Chers collègues,
En toute logique, nous vous devons une certaine transparence sur le comité d’éthique et de transparence, en particulier en ce dernier conseil municipal. Alors justement, notre expression ce soir sera celle d’un conseil, on espère avisé, pour améliorer le fonctionnement de ce comité qui mérite d’exister et dont on espère qu’il sera reconduit par la prochaine majorité municipale.
Pourquoi un conseil sur son fonctionnement ? Parce qu’avec le recul, ce serait manquer de transparence que de cacher une certaine déception. J’ai rejoint ce comité il y a 2 ans, suite à un renouvellement de ses membres. En 2 ans nous avons eu 3 réunions. Les perspectives annoncées il y a un an pour 2025 étaient les suivantes : 1er semestre 2025 : mise à jour de la politique en matière de contrats de commande publique ; 2ème semestre 2025 : mise à jour de la politique en matière d’attribution de subventions aux associations. Ce qui n’a pas été mené.

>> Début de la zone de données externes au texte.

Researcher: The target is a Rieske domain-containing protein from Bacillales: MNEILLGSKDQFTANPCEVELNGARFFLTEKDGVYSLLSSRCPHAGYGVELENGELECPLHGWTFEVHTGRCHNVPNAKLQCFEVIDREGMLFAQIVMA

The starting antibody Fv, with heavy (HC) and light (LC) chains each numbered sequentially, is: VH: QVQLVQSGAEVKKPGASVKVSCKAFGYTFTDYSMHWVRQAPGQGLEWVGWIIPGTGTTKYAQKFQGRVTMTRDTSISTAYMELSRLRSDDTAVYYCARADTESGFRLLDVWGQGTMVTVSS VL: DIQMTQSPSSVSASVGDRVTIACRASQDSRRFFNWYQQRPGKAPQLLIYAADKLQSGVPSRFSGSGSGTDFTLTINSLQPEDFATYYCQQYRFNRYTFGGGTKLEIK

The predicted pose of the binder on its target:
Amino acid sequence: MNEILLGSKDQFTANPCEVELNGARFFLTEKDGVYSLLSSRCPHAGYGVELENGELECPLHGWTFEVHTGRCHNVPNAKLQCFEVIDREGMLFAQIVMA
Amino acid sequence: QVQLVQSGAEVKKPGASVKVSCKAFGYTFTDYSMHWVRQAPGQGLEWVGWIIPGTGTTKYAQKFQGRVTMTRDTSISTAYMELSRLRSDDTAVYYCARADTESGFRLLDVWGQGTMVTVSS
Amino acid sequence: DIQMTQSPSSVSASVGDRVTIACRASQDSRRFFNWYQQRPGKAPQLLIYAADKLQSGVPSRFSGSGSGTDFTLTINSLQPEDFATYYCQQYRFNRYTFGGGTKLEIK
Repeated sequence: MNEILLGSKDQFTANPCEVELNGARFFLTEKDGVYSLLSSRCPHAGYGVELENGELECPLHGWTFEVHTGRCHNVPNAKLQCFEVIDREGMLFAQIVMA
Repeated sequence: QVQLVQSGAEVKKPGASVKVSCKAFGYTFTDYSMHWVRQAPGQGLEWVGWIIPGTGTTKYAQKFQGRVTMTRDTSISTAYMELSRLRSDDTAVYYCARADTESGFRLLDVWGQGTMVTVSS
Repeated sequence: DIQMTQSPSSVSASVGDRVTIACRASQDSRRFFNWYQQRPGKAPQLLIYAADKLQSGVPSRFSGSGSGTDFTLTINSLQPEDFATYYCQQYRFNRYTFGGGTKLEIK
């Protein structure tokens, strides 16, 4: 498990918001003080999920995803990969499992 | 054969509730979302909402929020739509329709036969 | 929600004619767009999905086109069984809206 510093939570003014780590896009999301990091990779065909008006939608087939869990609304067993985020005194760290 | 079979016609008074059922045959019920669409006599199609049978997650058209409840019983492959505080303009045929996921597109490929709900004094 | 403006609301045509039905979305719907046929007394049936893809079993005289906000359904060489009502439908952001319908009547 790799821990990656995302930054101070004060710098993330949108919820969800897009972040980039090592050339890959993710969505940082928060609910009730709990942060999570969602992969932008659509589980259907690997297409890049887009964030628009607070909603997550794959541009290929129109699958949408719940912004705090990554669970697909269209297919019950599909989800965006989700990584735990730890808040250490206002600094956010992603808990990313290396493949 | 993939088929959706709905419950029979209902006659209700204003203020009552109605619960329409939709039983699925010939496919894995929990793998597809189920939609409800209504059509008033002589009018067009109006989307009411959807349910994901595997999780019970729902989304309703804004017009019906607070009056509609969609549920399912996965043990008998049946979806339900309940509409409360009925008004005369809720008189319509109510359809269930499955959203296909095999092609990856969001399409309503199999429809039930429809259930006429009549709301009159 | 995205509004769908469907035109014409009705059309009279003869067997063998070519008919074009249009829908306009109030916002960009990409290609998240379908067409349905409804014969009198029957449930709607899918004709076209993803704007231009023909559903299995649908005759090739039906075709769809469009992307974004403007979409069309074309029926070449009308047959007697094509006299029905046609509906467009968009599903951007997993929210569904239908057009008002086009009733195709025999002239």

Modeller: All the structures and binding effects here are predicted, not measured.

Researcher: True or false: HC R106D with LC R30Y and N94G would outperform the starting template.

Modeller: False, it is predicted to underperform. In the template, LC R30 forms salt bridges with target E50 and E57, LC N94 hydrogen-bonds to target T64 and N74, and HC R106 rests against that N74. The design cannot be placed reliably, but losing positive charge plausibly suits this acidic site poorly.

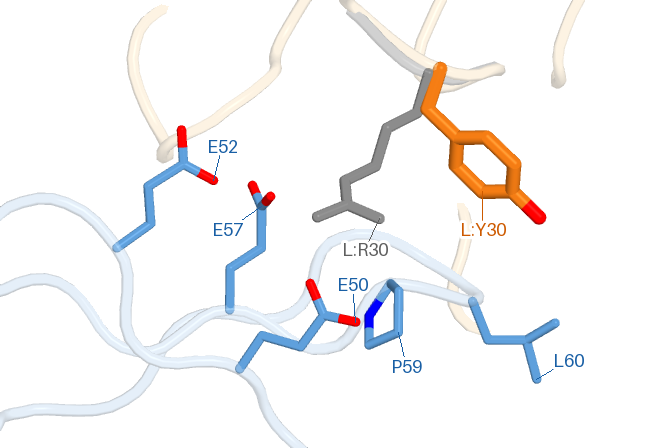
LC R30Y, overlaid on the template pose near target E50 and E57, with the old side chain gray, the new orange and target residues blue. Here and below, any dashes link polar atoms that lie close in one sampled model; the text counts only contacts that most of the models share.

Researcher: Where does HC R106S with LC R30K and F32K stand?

En 2025, une seule réunion s’est tenue le 30 janvier et nous avons reçu le compte-rendu de cette réunion, avec une proposition de courrier aux élus sur la politique cadeaux et invitations le… 7 novembre, avec un retour attendu dans la semaine. Or, dans un souci de confidentialité – qui peut paraître excessif – à chaque fois, nous n’avons pu disposer des documents de travail que sous la forme de projection sur écran au moment de la réunion, soit 9 mois plus tôt. Ce qui – vous en conviendrez – n’est pas commode du tout !
Cette situation est d’autant plus étonnante que je suis assurée de la qualité du travail des services, que je tiens à saluer ici – il est évident que le compte-rendu de la réunion du 30 janvier 2025 avait été rédigé dans la foulée. A notre étonnement exprimé sur son délai de réception – 9 mois – Mme Linkenheld a voulu voir du jeu politicien. Soit. C’était une curieuse façon de ne pas répondre.
Et comme je suis aussi assurée du travail, de l’écoute et la précision des réponses de François BENCHENDIKH, président du comité et référent déontologue, et comme les apports et remarques des personnalités extérieures étaient fort avisés, que je salue toutes et tous ici il me semble que la déception vient d’une confusion ressentie et permanente sur votre rôle dans ce comité Mme Linkenheld, comme si vous étiez en continu juge et partie. C’est peut-être ce qui explique le manque de fluidité ressentie.
A chaque fois que nous – c’est un nous dans la diversité des membres du comité – à chaque fois, donc, que nous avons proposé de nous saisir de certains sujets, d’élargir le périmètre, ou que nous avons demandé à bénéficier d’envoi des documents en amont ou au moins imprimés sur table, cela nous était refusé par vous, Mme L. c’est factuel. C’est bien dommage car le minimum qu’on peut attendre dans ce comité c’est la confiance entre ses membres.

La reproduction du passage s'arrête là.